> [Task details]: Output exactly the lines below, starting with the line that has "W59R, with the" and going on through the line that has "Folding the sequences", both included, and no other lines.

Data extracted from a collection
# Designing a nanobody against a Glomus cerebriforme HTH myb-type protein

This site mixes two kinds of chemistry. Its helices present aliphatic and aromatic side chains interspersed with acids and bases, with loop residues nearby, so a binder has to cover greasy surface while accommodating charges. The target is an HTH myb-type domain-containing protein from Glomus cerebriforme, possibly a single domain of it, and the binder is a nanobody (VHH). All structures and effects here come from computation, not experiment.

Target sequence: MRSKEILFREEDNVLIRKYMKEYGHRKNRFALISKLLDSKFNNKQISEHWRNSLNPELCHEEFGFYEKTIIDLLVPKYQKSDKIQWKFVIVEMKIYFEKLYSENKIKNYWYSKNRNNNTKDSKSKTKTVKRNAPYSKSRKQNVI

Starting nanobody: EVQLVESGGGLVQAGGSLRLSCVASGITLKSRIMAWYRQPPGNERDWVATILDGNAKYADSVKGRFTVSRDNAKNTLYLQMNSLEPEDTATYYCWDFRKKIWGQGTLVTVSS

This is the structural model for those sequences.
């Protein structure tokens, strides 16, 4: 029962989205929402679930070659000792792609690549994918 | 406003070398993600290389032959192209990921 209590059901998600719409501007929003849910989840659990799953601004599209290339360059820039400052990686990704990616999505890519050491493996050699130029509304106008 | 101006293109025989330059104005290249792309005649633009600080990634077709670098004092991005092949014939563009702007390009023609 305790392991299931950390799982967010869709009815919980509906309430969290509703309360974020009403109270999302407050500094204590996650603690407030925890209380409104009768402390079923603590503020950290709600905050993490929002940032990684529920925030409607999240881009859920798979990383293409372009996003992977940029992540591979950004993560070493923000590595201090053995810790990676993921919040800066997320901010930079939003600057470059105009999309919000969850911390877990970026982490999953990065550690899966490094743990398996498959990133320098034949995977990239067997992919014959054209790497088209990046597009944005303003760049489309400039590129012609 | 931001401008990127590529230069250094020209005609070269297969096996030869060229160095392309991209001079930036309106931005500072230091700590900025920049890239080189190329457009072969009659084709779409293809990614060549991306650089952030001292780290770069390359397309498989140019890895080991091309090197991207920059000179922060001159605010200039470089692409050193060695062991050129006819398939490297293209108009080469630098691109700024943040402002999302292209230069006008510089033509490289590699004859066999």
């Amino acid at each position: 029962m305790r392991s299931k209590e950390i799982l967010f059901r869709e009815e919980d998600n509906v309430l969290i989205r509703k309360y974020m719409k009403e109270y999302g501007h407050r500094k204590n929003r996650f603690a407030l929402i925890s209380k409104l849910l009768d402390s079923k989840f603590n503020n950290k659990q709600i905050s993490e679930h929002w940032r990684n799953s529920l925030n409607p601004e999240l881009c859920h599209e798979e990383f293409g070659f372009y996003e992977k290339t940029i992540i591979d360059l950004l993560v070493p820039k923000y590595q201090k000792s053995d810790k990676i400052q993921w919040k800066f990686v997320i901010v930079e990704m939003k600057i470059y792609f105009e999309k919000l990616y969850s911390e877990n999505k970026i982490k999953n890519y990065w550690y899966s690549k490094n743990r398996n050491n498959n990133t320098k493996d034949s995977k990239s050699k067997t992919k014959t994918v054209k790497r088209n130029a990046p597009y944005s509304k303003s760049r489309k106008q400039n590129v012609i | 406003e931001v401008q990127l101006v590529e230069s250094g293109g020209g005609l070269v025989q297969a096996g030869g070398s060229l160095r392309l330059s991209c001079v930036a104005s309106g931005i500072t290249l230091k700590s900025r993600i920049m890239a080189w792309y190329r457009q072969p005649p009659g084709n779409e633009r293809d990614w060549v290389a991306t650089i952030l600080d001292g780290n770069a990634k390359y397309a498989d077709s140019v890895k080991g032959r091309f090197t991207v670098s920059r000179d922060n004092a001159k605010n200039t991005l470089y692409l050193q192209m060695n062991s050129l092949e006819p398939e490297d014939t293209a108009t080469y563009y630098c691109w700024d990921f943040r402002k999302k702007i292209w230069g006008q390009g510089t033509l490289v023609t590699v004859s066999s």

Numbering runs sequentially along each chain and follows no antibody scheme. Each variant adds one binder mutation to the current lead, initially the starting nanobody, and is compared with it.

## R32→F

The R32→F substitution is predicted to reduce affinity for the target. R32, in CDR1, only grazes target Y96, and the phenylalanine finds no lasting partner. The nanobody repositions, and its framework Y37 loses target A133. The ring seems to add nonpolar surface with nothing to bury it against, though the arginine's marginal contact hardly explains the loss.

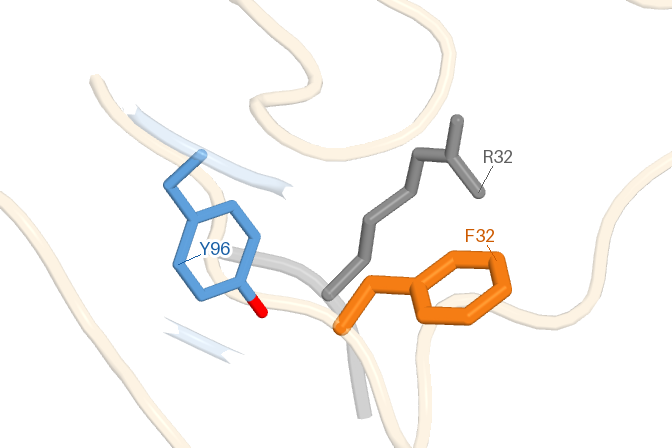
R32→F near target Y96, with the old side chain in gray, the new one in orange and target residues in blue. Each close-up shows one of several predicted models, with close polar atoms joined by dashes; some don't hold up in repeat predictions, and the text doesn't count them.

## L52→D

--

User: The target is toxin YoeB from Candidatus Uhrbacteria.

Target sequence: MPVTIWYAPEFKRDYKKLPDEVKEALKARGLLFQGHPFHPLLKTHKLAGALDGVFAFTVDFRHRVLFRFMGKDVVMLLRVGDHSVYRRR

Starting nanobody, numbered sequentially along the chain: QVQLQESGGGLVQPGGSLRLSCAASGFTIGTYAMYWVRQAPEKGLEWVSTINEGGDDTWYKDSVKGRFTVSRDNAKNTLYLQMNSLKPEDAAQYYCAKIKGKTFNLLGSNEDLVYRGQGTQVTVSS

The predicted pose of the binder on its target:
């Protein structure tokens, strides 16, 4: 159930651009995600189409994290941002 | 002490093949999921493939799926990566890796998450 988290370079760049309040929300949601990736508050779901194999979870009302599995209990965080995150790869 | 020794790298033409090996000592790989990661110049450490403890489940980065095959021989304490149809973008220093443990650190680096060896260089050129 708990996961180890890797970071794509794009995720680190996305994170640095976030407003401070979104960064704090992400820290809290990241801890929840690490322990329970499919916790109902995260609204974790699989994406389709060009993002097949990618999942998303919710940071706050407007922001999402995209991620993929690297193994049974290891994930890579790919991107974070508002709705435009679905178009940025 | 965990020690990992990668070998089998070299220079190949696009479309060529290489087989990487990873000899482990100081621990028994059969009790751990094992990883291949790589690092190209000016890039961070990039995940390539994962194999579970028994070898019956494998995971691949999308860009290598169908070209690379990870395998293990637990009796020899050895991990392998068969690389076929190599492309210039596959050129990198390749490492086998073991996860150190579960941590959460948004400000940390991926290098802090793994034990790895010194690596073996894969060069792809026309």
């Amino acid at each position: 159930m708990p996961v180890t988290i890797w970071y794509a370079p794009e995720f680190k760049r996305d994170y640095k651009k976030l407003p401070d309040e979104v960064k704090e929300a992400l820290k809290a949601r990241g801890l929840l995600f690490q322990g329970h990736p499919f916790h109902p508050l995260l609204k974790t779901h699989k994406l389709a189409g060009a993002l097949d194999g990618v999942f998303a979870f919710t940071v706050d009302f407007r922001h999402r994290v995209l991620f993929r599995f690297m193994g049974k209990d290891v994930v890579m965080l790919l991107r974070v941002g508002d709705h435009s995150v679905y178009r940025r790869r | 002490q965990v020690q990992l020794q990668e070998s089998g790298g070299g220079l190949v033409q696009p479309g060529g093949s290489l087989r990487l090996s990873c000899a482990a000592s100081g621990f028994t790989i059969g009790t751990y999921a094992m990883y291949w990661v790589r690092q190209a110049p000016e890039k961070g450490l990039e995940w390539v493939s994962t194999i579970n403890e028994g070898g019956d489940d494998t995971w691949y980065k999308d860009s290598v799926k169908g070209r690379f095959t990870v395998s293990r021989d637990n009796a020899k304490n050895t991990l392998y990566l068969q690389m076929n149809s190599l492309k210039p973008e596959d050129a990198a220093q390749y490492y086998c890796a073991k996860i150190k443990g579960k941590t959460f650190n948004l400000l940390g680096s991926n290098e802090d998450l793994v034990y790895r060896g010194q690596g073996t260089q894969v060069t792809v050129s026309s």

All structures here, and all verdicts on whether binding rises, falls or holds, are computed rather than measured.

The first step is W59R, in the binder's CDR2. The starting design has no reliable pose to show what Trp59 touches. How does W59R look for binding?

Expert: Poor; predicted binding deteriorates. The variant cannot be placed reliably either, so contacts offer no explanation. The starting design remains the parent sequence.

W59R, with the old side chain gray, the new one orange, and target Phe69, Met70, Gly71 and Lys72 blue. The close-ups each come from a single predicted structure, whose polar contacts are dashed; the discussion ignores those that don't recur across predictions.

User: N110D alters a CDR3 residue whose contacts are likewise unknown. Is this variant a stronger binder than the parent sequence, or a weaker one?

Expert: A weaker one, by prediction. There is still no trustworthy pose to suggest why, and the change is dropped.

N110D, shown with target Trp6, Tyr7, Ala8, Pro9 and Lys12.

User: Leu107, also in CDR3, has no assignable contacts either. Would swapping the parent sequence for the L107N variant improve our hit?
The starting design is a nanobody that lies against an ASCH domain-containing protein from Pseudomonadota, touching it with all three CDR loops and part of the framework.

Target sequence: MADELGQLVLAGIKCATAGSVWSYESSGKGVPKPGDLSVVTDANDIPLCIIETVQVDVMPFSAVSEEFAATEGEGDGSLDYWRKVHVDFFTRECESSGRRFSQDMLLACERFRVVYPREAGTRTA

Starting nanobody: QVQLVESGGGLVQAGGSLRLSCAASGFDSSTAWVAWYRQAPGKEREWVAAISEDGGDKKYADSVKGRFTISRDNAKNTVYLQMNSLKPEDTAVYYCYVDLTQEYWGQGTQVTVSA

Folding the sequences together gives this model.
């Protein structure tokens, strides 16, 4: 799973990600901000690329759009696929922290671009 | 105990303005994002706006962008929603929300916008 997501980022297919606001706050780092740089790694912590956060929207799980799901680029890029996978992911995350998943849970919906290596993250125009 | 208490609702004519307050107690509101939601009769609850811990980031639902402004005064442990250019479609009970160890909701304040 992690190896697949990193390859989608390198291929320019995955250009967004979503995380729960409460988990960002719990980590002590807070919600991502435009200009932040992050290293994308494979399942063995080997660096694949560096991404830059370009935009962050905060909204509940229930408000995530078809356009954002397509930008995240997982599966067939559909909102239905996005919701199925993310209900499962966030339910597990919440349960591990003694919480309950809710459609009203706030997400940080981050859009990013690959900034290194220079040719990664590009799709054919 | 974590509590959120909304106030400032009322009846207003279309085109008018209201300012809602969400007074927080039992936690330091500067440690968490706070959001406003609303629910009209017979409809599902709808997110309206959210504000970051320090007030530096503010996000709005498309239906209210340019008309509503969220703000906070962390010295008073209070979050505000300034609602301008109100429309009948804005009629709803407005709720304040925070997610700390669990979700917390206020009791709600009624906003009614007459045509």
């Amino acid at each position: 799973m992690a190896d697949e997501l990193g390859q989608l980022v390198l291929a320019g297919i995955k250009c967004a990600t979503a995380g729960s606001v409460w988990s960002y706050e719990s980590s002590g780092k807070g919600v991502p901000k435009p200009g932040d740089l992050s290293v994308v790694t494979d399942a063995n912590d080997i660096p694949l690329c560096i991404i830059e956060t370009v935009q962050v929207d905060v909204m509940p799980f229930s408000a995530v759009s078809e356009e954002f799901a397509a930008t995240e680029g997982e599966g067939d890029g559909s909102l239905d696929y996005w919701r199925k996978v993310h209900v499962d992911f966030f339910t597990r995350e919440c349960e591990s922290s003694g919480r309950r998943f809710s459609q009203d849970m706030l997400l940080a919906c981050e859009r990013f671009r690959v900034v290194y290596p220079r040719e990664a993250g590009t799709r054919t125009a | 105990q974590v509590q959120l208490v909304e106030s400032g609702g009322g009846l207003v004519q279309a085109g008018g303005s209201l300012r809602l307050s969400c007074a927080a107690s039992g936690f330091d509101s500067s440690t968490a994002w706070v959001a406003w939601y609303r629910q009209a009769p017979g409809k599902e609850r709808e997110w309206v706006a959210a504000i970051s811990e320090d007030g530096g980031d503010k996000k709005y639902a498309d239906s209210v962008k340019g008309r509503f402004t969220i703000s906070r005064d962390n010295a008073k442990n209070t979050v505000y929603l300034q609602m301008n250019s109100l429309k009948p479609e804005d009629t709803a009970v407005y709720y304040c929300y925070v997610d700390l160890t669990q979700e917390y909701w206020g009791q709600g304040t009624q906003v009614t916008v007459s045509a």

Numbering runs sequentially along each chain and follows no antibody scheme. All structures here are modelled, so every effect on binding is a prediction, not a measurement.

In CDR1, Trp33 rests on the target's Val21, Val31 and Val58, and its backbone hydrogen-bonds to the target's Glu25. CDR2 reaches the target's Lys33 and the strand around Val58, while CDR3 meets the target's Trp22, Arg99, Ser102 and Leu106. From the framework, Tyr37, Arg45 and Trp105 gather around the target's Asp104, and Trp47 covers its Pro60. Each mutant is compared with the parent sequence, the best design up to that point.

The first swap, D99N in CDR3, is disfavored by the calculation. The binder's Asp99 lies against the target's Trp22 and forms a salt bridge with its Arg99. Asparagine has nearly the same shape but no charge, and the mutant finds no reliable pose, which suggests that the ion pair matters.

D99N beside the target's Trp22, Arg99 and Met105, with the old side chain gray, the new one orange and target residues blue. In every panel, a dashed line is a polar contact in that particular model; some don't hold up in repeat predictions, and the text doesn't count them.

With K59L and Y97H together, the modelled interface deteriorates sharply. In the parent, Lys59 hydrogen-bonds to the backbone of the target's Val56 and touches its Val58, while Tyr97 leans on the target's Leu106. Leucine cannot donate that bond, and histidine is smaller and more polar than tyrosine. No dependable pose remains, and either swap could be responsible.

> [Output for this exercise]:
W59R, with the old side chain gray, the new one orange, and target Phe69, Met70, Gly71 and Lys72 blue. The close-ups each come from a single predicted structure, whose polar contacts are dashed; the discussion ignores those that don't recur across predictions.

User: N110D alters a CDR3 residue whose contacts are likewise unknown. Is this variant a stronger binder than the parent sequence, or a weaker one?

Expert: A weaker one, by prediction. There is still no trustworthy pose to suggest why, and the change is dropped.

N110D, shown with target Trp6, Tyr7, Ala8, Pro9 and Lys12.

User: Leu107, also in CDR3, has no assignable contacts either. Would swapping the parent sequence for the L107N variant improve our hit?
The starting design is a nanobody that lies against an ASCH domain-containing protein from Pseudomonadota, touching it with all three CDR loops and part of the framework.

Target sequence: MADELGQLVLAGIKCATAGSVWSYESSGKGVPKPGDLSVVTDANDIPLCIIETVQVDVMPFSAVSEEFAATEGEGDGSLDYWRKVHVDFFTRECESSGRRFSQDMLLACERFRVVYPREAGTRTA

Starting nanobody: QVQLVESGGGLVQAGGSLRLSCAASGFDSSTAWVAWYRQAPGKEREWVAAISEDGGDKKYADSVKGRFTISRDNAKNTVYLQMNSLKPEDTAVYYCYVDLTQEYWGQGTQVTVSA

Folding the sequences together gives this model.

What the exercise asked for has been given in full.